━━━ DATA SHOWN
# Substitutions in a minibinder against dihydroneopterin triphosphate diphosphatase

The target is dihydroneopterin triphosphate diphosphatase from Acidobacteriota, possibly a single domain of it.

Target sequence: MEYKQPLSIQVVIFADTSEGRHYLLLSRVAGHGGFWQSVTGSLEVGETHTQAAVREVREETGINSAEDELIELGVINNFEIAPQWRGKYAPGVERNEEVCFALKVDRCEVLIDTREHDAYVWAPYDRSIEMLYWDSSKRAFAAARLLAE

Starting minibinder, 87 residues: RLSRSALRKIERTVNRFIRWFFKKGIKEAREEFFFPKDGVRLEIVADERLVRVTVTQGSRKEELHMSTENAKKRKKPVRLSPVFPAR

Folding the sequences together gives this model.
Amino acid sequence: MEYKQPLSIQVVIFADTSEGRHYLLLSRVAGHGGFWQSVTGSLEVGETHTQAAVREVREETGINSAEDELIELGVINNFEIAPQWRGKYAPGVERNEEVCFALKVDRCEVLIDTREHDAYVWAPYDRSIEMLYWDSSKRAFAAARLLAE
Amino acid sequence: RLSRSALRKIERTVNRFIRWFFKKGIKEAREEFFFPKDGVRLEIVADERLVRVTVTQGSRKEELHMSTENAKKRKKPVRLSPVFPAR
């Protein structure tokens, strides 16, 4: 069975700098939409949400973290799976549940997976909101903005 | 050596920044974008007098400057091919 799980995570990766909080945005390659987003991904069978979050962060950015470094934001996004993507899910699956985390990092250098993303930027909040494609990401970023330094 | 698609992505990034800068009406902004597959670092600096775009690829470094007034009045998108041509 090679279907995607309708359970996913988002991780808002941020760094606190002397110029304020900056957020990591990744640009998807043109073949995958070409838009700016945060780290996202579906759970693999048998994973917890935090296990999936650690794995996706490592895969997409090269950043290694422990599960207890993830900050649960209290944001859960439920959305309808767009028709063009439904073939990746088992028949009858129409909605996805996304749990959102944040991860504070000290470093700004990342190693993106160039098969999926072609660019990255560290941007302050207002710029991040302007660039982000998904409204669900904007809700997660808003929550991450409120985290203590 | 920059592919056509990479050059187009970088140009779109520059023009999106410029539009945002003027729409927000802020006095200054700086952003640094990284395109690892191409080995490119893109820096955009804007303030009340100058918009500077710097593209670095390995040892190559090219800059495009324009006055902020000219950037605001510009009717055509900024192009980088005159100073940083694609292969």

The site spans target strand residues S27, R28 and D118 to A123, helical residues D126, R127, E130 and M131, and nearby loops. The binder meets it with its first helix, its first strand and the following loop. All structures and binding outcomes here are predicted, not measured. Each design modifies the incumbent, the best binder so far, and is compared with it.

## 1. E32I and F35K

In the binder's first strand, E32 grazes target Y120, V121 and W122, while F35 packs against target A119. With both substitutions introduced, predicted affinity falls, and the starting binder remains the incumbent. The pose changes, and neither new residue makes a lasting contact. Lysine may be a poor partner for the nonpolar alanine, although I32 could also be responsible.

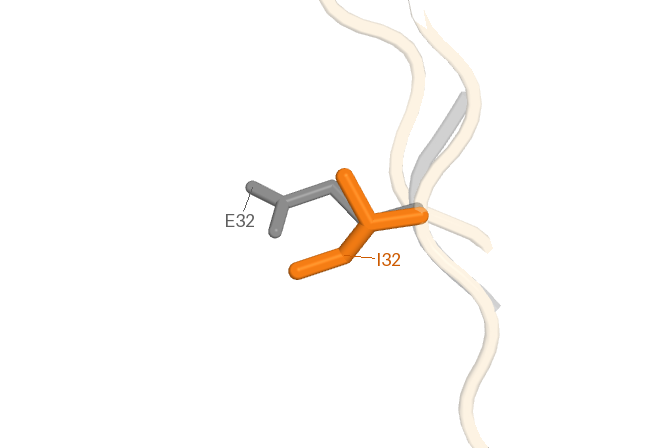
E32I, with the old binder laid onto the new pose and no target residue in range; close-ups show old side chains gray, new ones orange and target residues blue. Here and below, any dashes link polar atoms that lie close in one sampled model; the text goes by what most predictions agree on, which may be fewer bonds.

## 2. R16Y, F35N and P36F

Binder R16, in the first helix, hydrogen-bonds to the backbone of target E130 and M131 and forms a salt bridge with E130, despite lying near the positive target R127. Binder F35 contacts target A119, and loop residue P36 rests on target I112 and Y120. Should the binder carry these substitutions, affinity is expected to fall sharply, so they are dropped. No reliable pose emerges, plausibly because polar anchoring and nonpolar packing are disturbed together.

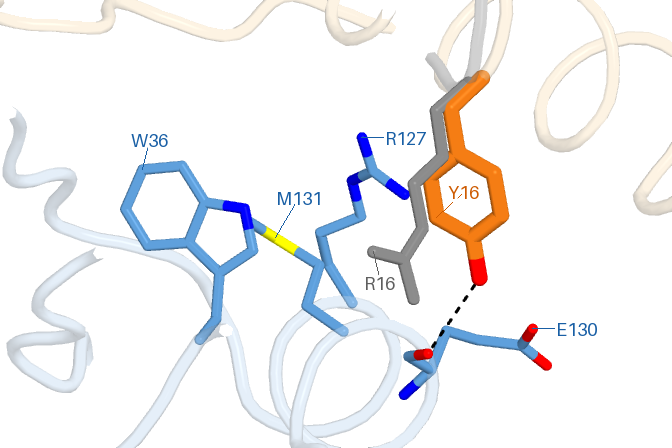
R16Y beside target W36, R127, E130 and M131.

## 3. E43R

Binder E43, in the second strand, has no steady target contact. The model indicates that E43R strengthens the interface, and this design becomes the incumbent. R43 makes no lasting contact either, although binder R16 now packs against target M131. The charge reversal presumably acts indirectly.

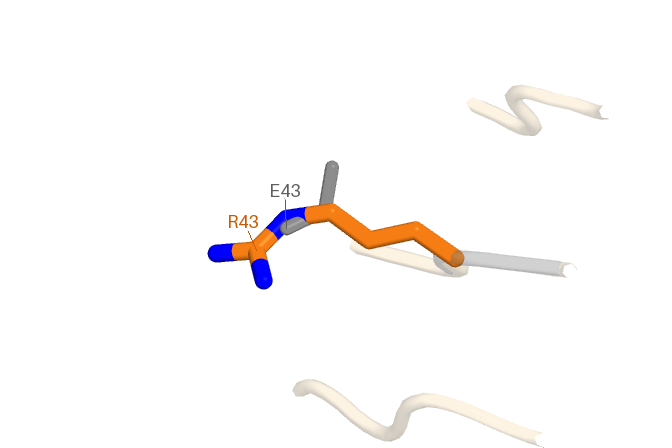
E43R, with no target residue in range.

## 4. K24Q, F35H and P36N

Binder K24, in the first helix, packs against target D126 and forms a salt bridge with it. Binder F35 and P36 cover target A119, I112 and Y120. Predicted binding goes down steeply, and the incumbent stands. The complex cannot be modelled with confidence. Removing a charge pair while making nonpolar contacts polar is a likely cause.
━━━━━━
How many lines in the records above contain the word "makes"? Give only the number.

2